Judge: Virginia Keeny, Case: 22VECV01134, Date: 2022-12-13 Tentative Ruling
Case Number: 22VECV01134 Hearing Date: December 13, 2022 Dept: W
YOSEF COHEN,
et al. v. KAMBIZ KAMANGAR, et al.
Defendants WORLD TECH TOYS, INC.,
WORLD TRADING 23, INC. and KEVORK KOUYOUMJIAN’s demurrer to the complaint
Date of Hearing: December
13, 2022 Trial Date: None
set.
Department: W Case
No.: 22VECV01134
Moving Party: Defendants
World Tech Toys, Inc., World Trading 23, Inc. and Kevork Kouyoumjian
Responding Party: Plaintiffs
Yosef Cohen and Vahe Ter-Galstanyan
Meet and Confer: Yes.
(McKown Decl. ¶¶3-6.)
BACKGROUND
On August 9, 2022, Plaintiffs Yosef
Cohen and Vahe Ter-Galstyan filed a complaint against Defendants World Tech
Toys, Inc., World Trading 23, Inc., Kevork Kouyoumjian, Kambiz Kamangar, and
Kamir Distribution, LLC asserting causes of action for (1) Breach of Oral Joint
Venture Agreement; (2) Unlawful, Fraudulent & Unfair Business Practices; (3)
Breach of Fiduciary Duty; and (4) Fraud.
Plaintiffs allege Defendant Kamangar
made fraudulent representations to Plaintiff Cohen regarding a business
opportunity arising from the Pandemic.
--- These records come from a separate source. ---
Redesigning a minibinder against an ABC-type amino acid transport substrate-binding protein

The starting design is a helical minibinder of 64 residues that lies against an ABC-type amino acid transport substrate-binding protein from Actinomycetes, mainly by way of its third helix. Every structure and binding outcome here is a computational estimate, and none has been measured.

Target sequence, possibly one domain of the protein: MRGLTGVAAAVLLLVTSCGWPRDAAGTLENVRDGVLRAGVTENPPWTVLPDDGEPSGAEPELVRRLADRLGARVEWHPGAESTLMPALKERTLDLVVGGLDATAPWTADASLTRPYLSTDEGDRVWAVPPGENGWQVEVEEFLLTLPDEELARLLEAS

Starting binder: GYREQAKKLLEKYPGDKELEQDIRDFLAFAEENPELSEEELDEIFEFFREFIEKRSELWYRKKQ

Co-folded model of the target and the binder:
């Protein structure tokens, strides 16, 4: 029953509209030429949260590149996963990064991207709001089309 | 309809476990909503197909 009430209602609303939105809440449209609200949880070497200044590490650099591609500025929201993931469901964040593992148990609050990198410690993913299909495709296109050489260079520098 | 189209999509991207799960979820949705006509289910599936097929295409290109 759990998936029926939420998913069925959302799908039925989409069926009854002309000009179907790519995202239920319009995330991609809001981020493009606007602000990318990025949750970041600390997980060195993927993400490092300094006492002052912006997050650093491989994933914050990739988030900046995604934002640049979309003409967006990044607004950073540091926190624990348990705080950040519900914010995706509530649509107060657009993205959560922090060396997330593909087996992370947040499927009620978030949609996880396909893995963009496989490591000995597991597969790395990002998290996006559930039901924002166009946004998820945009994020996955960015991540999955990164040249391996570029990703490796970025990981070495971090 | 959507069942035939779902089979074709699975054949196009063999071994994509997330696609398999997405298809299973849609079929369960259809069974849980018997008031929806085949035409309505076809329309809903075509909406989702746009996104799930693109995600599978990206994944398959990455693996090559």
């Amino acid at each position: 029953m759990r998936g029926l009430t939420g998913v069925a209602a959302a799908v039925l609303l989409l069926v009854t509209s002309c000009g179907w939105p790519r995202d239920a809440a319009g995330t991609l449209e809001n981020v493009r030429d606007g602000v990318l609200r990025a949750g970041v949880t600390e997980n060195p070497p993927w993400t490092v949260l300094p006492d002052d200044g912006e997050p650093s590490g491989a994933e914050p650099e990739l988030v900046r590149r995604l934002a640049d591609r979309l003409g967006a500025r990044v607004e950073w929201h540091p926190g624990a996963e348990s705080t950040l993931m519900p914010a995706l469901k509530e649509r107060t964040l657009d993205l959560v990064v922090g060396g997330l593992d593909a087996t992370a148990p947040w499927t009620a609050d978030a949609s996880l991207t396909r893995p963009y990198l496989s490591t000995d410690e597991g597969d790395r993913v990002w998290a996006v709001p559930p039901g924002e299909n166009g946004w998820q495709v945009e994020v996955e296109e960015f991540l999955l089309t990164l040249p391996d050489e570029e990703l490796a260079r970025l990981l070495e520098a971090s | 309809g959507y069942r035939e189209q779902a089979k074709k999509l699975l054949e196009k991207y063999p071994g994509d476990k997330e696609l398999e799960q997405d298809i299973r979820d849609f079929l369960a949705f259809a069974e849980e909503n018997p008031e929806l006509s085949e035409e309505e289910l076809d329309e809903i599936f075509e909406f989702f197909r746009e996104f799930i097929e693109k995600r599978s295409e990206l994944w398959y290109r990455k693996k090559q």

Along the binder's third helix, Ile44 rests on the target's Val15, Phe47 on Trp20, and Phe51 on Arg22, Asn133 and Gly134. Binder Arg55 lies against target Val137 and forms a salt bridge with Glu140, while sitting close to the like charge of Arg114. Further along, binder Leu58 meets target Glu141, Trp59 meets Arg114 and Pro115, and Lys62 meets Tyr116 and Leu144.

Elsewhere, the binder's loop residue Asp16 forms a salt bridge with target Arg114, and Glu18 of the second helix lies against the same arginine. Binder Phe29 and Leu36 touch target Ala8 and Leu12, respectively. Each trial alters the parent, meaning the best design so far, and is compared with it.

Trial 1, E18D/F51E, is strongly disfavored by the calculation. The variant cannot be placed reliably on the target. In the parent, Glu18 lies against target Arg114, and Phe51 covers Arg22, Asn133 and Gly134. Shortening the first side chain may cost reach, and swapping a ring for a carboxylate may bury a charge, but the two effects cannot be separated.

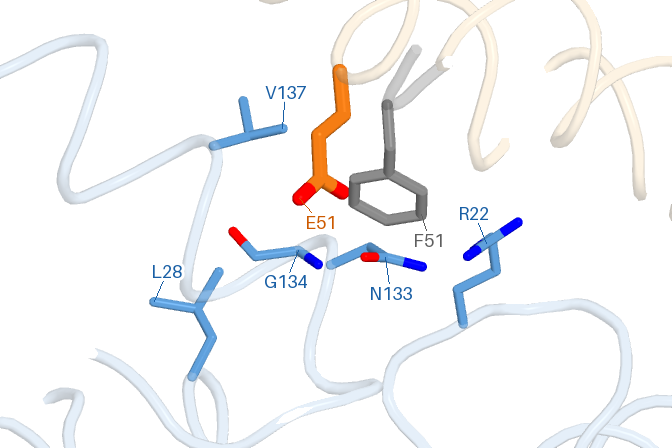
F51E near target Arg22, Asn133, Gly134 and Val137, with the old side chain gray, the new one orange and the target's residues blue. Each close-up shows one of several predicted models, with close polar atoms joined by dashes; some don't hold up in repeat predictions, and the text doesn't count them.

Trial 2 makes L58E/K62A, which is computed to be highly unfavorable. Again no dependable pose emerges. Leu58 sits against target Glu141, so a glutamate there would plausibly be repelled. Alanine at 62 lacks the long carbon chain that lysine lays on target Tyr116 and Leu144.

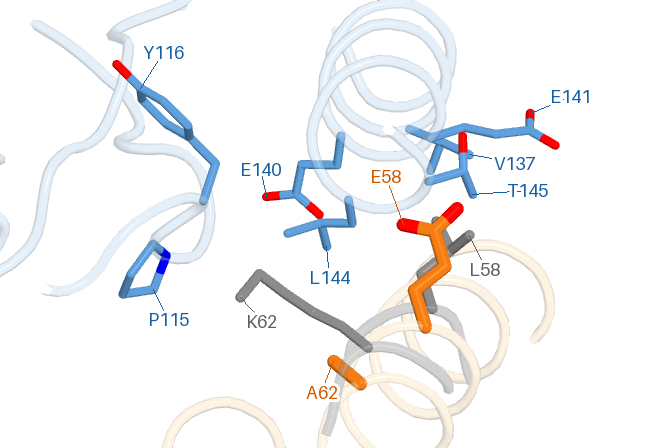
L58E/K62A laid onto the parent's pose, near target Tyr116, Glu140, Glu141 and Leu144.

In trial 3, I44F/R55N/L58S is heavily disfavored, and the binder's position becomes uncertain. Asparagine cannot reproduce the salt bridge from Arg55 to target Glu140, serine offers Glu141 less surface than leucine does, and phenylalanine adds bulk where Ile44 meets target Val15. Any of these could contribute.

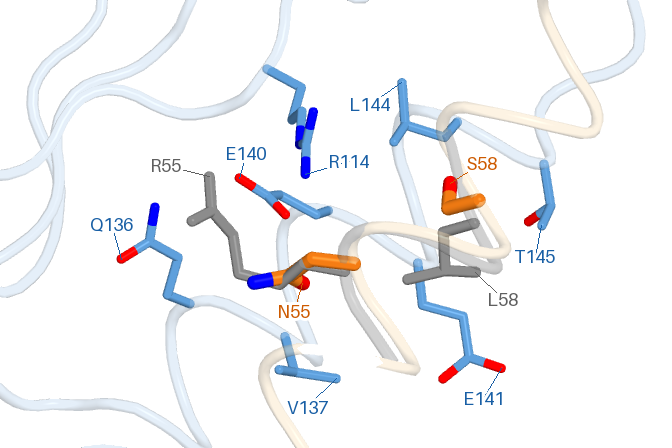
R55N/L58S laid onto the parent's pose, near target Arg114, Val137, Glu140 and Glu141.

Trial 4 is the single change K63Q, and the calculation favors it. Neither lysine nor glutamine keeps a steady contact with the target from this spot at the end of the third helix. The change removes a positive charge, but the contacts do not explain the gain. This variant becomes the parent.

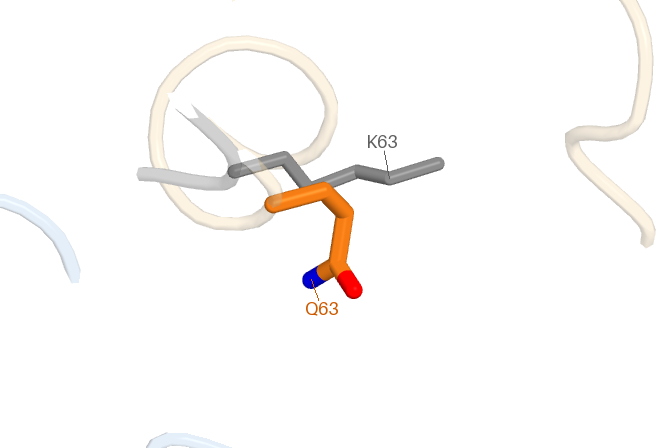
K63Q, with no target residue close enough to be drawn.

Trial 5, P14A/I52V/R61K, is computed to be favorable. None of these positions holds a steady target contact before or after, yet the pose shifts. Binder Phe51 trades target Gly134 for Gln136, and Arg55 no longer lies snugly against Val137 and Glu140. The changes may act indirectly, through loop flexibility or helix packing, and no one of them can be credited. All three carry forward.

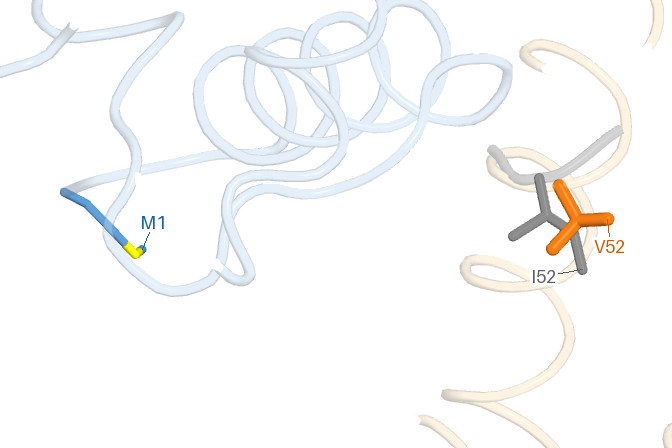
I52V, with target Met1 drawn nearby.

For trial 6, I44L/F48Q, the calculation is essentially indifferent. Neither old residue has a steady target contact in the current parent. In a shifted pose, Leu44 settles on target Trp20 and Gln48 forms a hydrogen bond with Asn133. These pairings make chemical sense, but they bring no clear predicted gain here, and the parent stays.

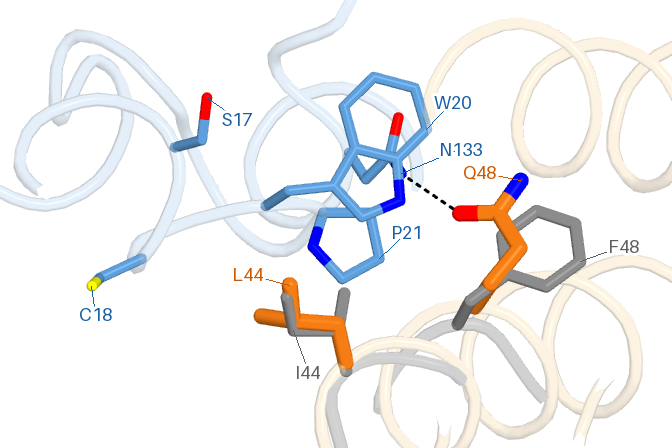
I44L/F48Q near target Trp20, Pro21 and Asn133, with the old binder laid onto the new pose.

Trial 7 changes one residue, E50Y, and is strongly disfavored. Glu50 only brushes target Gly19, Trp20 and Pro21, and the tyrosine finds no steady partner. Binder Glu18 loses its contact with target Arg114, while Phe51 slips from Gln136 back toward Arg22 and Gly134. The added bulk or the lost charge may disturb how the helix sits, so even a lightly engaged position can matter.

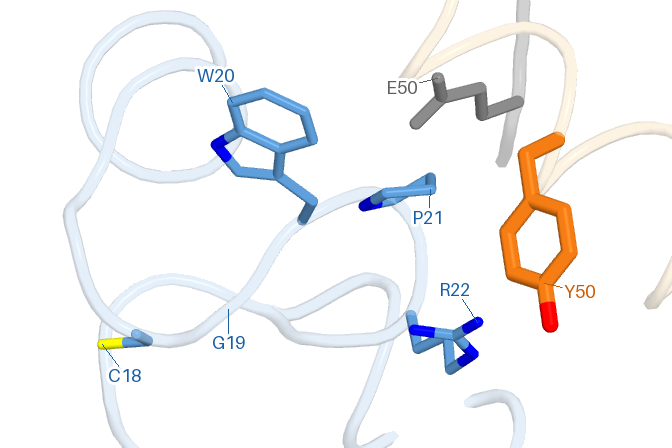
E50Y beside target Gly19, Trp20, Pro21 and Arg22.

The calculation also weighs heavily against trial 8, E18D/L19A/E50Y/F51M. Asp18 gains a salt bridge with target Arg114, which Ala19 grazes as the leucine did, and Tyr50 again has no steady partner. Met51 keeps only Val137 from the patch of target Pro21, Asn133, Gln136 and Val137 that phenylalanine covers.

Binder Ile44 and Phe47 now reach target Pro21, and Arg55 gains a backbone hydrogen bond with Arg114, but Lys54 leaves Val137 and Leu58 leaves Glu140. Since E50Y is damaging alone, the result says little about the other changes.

Plaintiffs allege Defendant Kamangar
represented to Plaintiff Cohen Defendant KOUYOUMJIAN had extensive contacts in
China as a result of his companies, World Trading 23, Inc. and World Tech Toys,
Inc., which were involved in importing goods from China for sale in the United
States and actively encouraged Plaintiff Cohen and Plaintiff Ter-Galstanyan to
order the gloves. Plaintiffs allege Defendants failed to perform in accordance
with the term so of the Agreement as well as their fiduciary duty.
[Tentative] Ruling
Defendants World Tech Toys, Inc., World Trading 23, Inc. and Kevork Kouyoumjian’s
Demurrer to the first, second, third, and fourth causes of action is SUSTAINED
WITH LEAVE TO AMEND.
DISCUSSION
Defendants World Tech Toys, Inc., World
Trading 23, Inc. and Kevork Kouyoumjian demur to the complaint on the grounds
the first, second, third, and fourth causes of action fail to state facts
sufficient to give rise to liability or constitute a cause of action against Defendants
and are uncertain.
First Cause of Action
Defendants demur to the first cause of
action for breach of oral joint venture agreement on the grounds (a) none of
the Moving Defendants are alleged to have agreed to enter into a joint venture
with Plaintiffs; (b) the elements for a joint venture are not sufficiently
plead; (c) conspiracy requires an underlying tort and thus, is inapplicable;
and (d) the only oral agreement alleged is between Plaintiff Cohen only and the
non-Moving Defendants. Further, Plaintiffs indiscriminately lump all of the “Defendants”,
including the Moving Defendants, into a single actor.
“A cause of action for breach of
contract requires (1) pleading of a contract, (2) plaintiff's performance or
excuse for failure to perform, (3) defendant's breach and (4) damage to
plaintiff resulting therefrom.” (McKell v. Washington Mutual, Inc.¿(2006)
142 Cal.App.4th 1457, 1489.) “Under California law, only a signatory to a
contract may be liable for any breach.” [Citations.]” (Clemens v. American
Warranty Corp. (1987) 193 Cal.App.3d 444, 452.)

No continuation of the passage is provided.